Read the lines below, and copy any that contain the string "polar".

RECORDS SUPPLIED:
Segment Open

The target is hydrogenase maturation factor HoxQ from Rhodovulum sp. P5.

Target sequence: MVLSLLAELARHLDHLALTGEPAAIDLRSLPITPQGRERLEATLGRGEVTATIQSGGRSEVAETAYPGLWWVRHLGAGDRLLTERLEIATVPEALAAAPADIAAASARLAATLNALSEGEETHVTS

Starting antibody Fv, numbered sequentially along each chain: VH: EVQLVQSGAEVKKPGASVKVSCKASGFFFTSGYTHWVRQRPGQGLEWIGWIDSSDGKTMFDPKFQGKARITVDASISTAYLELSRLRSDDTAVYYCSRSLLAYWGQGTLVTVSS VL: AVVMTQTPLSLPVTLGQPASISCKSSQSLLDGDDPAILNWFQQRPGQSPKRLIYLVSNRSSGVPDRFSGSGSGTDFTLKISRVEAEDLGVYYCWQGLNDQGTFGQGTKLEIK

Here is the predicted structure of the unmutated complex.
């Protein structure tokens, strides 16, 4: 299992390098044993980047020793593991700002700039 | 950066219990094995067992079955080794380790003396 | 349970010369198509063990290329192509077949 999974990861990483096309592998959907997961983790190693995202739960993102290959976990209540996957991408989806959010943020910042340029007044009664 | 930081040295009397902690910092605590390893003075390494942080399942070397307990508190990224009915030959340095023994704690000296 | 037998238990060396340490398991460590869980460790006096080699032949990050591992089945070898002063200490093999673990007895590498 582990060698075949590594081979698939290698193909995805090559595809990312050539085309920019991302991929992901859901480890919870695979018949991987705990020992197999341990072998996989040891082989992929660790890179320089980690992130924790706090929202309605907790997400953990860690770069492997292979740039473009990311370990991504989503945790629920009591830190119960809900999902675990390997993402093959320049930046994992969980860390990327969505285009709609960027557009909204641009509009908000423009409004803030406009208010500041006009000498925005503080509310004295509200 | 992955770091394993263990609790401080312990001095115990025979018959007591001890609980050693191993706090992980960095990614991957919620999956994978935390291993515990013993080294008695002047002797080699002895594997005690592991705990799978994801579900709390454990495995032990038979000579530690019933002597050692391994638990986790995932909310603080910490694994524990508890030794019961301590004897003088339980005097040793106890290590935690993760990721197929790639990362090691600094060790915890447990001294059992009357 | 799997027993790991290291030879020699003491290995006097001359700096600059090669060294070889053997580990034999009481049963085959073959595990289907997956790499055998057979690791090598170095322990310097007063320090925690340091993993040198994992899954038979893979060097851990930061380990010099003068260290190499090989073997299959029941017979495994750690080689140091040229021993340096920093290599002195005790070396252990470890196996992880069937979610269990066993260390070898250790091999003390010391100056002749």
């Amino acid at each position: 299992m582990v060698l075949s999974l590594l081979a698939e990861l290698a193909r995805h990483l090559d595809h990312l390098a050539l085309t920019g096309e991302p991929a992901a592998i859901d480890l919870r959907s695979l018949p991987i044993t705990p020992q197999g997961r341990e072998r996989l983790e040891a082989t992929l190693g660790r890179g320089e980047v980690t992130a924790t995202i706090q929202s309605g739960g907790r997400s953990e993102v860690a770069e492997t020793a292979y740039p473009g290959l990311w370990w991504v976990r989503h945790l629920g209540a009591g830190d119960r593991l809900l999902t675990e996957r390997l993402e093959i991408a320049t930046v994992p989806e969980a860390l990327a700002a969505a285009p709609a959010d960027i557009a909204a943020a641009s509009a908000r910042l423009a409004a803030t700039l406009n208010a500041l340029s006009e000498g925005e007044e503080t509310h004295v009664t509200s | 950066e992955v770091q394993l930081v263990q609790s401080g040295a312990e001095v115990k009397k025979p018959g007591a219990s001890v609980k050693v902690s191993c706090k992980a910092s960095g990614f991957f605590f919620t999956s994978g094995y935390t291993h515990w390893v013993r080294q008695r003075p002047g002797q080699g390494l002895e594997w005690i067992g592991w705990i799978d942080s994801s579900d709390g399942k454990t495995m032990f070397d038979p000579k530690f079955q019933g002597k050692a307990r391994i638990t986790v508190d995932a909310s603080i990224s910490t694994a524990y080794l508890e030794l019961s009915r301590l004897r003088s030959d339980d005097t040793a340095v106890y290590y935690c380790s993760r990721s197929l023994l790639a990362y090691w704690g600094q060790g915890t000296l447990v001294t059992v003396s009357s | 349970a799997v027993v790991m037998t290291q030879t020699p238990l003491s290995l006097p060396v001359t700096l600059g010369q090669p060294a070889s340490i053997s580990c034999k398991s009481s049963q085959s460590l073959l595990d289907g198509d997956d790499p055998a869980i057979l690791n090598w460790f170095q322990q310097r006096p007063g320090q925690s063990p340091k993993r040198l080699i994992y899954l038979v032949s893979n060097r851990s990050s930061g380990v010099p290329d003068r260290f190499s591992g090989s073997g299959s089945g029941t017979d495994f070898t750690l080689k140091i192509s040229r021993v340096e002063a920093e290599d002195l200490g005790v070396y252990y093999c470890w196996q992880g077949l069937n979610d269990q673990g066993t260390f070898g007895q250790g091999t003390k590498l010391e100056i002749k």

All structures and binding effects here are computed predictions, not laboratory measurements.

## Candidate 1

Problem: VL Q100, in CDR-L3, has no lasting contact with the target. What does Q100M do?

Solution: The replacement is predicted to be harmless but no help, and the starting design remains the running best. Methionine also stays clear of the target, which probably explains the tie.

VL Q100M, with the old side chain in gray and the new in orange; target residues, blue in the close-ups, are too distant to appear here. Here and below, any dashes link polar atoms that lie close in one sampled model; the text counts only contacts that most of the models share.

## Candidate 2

Segment Closed
Segment Open

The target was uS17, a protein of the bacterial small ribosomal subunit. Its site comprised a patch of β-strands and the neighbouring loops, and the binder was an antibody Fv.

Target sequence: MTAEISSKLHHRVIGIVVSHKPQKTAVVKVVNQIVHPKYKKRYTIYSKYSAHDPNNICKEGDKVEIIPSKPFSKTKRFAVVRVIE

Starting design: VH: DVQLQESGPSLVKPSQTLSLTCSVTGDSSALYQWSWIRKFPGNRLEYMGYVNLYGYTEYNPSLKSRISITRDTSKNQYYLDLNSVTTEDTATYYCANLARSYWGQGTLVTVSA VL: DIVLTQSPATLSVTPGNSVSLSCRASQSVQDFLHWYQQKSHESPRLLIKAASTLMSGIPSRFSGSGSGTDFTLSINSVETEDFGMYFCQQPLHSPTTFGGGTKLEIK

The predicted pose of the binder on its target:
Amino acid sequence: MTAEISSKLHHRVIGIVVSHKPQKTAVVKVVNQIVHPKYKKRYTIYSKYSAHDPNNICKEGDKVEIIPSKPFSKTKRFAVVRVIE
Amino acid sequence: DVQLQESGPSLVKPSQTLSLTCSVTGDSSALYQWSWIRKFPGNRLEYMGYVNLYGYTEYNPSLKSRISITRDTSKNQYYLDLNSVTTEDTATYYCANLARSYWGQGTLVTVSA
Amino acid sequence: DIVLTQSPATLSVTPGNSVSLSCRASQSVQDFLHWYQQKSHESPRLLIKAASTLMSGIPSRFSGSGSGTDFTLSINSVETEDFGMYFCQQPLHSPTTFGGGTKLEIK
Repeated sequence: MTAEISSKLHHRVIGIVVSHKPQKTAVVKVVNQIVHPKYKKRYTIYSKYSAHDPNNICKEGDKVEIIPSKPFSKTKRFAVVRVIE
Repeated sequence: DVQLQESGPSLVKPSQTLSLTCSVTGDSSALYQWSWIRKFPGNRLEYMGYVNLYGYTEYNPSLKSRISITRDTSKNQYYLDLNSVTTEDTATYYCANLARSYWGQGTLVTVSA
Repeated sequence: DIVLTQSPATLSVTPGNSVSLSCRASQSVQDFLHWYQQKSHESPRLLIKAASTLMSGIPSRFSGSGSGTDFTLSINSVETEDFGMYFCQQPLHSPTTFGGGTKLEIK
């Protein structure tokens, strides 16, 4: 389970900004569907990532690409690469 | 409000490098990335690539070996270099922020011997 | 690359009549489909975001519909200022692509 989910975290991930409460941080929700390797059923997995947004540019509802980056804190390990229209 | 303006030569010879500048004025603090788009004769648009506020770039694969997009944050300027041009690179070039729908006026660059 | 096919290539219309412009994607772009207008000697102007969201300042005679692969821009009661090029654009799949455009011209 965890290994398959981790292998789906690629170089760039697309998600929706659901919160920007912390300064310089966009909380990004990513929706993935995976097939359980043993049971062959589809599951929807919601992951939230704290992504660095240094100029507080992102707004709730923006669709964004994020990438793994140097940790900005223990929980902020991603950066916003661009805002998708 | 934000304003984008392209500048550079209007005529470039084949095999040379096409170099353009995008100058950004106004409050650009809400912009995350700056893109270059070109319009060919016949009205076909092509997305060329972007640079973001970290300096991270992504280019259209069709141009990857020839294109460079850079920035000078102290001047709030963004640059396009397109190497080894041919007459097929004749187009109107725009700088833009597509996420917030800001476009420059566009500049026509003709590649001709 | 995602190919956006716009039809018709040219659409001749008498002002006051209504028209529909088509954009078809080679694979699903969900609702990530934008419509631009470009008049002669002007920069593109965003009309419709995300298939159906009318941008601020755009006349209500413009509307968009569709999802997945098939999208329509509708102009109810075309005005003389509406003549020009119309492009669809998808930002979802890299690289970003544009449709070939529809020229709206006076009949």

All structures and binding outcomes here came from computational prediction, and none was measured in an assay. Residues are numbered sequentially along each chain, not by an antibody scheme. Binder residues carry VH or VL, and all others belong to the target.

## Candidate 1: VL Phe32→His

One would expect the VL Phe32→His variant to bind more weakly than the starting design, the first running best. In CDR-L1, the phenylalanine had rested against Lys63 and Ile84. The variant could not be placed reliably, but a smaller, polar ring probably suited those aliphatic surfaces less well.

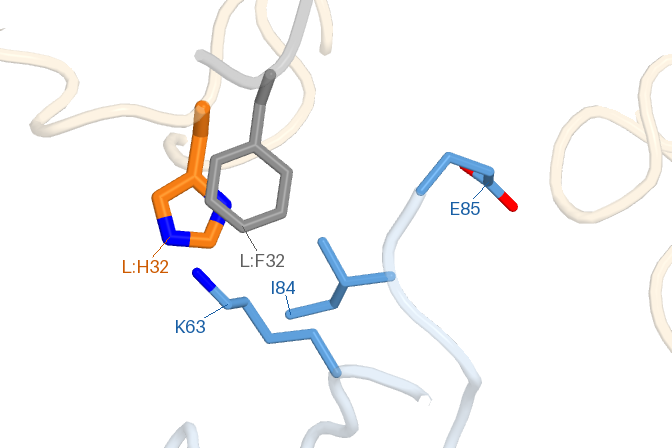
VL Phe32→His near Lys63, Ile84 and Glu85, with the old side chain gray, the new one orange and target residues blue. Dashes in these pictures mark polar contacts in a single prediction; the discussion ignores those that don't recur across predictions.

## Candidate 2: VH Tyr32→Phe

Segment Closed

REPLY:
VL Q100M, with the old side chain in gray and the new in orange; target residues, blue in the close-ups, are too distant to appear here. Here and below, any dashes link polar atoms that lie close in one sampled model; the text counts only contacts that most of the models share.
One would expect the VL Phe32→His variant to bind more weakly than the starting design, the first running best. In CDR-L1, the phenylalanine had rested against Lys63 and Ile84. The variant could not be placed reliably, but a smaller, polar ring probably suited those aliphatic surfaces less well.
VL Phe32→His near Lys63, Ile84 and Glu85, with the old side chain gray, the new one orange and target residues blue. Dashes in these pictures mark polar contacts in a single prediction; the discussion ignores those that don't recur across predictions.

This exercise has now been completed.